**Exercise brief:**
Take the data below and filter it for lines containing the word "from"; show each line found.

Dataset entries
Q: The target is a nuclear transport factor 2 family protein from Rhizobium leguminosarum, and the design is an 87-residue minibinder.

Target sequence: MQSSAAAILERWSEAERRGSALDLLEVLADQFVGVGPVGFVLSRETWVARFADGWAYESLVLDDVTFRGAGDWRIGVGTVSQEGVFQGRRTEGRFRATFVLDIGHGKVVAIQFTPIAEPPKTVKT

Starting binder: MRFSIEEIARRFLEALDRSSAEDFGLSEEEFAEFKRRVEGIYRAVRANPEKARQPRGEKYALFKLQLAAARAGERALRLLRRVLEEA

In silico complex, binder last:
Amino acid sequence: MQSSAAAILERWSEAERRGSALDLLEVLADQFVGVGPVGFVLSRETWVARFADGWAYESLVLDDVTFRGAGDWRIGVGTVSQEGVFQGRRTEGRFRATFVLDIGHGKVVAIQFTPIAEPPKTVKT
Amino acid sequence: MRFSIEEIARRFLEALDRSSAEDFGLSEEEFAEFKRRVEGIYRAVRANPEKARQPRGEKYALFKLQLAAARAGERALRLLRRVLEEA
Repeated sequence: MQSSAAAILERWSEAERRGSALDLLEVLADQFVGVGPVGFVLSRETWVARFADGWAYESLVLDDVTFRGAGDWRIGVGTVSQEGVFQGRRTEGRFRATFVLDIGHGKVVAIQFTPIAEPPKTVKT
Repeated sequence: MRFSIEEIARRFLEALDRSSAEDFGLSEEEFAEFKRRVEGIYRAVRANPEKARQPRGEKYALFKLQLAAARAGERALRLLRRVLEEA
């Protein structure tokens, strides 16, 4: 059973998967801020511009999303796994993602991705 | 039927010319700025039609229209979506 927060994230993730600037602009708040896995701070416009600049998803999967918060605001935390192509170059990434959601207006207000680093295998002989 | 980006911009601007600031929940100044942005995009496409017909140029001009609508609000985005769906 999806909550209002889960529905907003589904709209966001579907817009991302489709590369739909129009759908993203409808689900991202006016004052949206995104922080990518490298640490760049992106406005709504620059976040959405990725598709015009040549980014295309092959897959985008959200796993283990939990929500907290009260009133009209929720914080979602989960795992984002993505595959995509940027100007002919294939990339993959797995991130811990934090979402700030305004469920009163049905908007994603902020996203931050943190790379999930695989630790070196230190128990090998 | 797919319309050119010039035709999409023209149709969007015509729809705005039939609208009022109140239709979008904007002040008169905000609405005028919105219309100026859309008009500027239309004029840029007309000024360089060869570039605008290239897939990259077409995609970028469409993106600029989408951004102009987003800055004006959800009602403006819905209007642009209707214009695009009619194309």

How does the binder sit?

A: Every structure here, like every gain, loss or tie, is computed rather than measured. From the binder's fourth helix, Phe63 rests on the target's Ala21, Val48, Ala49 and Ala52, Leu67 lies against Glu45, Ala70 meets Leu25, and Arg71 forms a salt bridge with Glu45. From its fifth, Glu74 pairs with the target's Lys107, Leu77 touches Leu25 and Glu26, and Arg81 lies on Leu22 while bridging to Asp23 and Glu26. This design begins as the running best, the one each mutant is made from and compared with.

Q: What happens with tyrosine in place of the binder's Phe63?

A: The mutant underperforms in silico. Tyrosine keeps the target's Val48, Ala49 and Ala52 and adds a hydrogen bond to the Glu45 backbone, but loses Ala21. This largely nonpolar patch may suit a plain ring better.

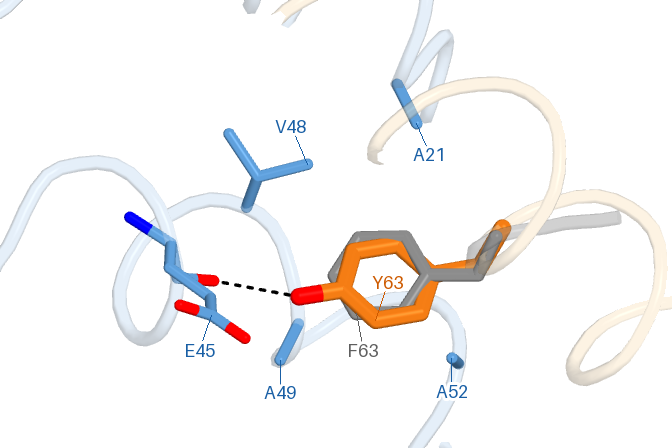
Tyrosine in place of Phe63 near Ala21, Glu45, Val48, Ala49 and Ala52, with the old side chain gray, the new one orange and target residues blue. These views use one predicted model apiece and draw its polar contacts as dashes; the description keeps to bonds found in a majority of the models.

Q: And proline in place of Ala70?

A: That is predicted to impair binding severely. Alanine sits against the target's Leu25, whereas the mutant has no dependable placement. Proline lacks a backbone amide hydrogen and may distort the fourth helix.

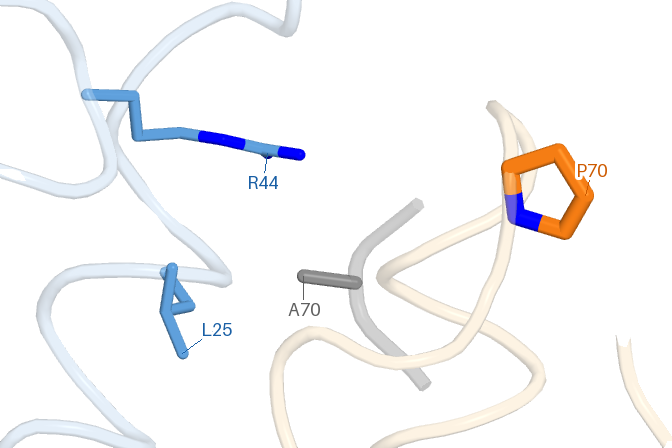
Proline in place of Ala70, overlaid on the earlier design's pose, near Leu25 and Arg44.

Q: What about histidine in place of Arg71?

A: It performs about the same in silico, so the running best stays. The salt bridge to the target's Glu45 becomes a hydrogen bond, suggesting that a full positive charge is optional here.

**Response to the exercise:**
Q: The target is a nuclear transport factor 2 family protein from Rhizobium leguminosarum, and the design is an 87-residue minibinder.
A: Every structure here, like every gain, loss or tie, is computed rather than measured. From the binder's fourth helix, Phe63 rests on the target's Ala21, Val48, Ala49 and Ala52, Leu67 lies against Glu45, Ala70 meets Leu25, and Arg71 forms a salt bridge with Glu45. From its fifth, Glu74 pairs with the target's Lys107, Leu77 touches Leu25 and Glu26, and Arg81 lies on Leu22 while bridging to Asp23 and Glu26. This design begins as the running best, the one each mutant is made from and compared with.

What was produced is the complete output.